Prayer is never about telling God something that He doesn’t know.  It is more about demonstrating that we know who He is.  Prayer is not getting God to the place where He will do what you want, it is about getting ourselves to a place where we can truly serve Him.

To glorify God is to lift our own spirits up out of the squalor of this world, and the clouds of confusion.  It is to come out of ourselves and into the presence of One who is greater than us.  It is to focus our heart and mind upon the only One who can sustain us and enable us.  Prayer gives us God’s perspective about our life and the things that bother us.  If we spent more time in prayer, then we would have a better perspective on life when we get up off of our knees and go about our day.

God is not only the One who created these men threatening them, but He has also spoken things through the prophets about just such men.  Through the prophet David, God said this very thing would happen.

Psalm 2 is a powerful psalm that clearly depicts God making His Anointed One (Messiah, Christ) to be king over the nations at the protest of their rulers.  Those rulers will attempt to throw off his rule, but God in heaven will laugh at their attempts to reject His decision.  “I have set My King upon My Holy Hill!”  The rulers are then warned that if they do not turn to the Anointed One in fealty, then they will perish when his wrath is kindled just a little. 

It ends declaring, “Blessed are those who put their trust in Him.”  This is similar to the message Jesus sends back to John the Baptist, “Blessed is he who does not fall away because of me.”  Really these are flip sides of the same coin, one positive and one negative.  To trust in Jesus is not to fall away.  Not to fall away because of Jesus is to put your faith in him.

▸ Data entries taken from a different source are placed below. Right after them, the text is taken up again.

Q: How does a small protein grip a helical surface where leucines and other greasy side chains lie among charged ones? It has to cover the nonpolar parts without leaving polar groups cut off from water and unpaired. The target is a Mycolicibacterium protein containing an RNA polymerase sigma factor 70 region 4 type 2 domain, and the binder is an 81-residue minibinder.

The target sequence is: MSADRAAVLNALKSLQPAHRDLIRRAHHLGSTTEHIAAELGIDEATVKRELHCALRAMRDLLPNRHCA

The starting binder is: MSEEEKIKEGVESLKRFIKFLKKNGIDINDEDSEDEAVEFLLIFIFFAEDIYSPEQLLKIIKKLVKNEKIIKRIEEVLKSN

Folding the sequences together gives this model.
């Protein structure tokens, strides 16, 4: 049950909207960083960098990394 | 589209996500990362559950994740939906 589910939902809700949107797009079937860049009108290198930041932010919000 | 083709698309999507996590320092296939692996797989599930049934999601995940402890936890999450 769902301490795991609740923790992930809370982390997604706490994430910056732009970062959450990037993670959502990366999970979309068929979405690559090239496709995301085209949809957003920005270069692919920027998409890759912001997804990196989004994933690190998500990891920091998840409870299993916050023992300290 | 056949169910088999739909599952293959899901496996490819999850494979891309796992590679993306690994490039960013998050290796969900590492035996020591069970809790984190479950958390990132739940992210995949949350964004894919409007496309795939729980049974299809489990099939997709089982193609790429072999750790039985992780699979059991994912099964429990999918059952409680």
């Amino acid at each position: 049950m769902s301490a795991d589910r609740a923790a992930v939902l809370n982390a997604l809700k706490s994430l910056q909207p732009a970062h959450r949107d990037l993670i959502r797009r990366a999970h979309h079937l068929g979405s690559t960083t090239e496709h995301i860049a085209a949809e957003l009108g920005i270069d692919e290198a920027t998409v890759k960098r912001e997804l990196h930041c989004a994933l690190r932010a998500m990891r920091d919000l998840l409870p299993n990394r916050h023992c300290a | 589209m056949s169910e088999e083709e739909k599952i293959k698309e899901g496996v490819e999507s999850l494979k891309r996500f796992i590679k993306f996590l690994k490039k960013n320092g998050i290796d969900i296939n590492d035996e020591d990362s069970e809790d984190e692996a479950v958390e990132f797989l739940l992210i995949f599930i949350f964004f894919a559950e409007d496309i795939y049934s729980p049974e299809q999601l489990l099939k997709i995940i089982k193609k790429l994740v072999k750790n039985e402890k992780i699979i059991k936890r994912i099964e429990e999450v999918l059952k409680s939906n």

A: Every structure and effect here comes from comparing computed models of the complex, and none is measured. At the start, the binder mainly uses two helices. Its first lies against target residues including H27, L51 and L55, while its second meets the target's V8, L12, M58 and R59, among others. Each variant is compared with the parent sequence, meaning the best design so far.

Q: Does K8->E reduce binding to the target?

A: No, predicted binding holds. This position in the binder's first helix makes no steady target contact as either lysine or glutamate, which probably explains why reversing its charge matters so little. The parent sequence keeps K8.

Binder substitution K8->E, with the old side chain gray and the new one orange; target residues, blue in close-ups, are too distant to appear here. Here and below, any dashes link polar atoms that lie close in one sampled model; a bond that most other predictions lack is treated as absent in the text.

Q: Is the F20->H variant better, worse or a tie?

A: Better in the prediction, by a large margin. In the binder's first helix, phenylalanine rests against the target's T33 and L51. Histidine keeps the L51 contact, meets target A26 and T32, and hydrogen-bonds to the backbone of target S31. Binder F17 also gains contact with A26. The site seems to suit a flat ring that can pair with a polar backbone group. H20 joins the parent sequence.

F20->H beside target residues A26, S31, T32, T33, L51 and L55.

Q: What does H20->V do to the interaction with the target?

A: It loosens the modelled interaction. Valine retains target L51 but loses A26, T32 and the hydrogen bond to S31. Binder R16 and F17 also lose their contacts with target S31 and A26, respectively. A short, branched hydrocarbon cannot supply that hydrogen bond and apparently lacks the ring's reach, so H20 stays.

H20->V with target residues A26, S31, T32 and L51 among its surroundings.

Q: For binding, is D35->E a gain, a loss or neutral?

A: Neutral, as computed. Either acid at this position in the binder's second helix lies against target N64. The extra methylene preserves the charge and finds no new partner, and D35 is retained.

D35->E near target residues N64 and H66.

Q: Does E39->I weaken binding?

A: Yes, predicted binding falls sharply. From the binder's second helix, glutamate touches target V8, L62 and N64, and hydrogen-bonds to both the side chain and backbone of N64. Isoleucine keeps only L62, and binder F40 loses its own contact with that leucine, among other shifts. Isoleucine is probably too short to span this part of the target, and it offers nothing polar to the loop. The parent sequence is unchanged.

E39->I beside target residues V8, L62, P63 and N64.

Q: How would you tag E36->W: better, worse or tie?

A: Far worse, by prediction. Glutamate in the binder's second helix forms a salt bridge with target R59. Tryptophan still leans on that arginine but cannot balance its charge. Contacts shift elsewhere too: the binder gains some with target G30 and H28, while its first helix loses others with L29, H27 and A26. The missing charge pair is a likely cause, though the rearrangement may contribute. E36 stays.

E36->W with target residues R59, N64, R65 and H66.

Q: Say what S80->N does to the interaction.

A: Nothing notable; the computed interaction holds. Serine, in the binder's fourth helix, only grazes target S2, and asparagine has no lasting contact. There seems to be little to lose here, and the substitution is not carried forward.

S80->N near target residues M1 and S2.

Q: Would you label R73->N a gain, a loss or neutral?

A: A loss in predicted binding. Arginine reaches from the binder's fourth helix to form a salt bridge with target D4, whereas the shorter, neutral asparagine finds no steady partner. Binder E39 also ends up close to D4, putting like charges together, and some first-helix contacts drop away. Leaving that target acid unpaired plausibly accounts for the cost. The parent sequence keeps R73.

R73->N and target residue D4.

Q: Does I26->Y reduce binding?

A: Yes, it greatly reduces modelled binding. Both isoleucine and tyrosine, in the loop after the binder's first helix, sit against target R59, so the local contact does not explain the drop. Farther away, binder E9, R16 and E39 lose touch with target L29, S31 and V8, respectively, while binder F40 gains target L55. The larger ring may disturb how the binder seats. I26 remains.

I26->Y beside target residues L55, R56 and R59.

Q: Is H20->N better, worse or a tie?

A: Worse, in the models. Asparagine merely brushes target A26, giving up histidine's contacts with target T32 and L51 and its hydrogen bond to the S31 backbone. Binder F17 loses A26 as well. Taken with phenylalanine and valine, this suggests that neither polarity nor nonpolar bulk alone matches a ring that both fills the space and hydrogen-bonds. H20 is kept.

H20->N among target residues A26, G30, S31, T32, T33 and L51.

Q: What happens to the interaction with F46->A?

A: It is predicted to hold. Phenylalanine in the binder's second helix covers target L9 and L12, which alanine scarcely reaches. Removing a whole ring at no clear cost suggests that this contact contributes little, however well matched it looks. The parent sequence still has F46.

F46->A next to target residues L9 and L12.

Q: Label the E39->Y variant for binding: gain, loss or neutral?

These disciples of Jesus are actually seeing Psalm 2 happening in real time.  In fact, we are seeing the same thing today in our world.  The rulers of the world are set on casting off the “bonds” of God and His Christ.  This is what it looks like.

The question today is, “Whom do you fear, God and His Messiah, or the powerful rulers of the earth?  Our response will set the position that we will be in in the day of His wrath.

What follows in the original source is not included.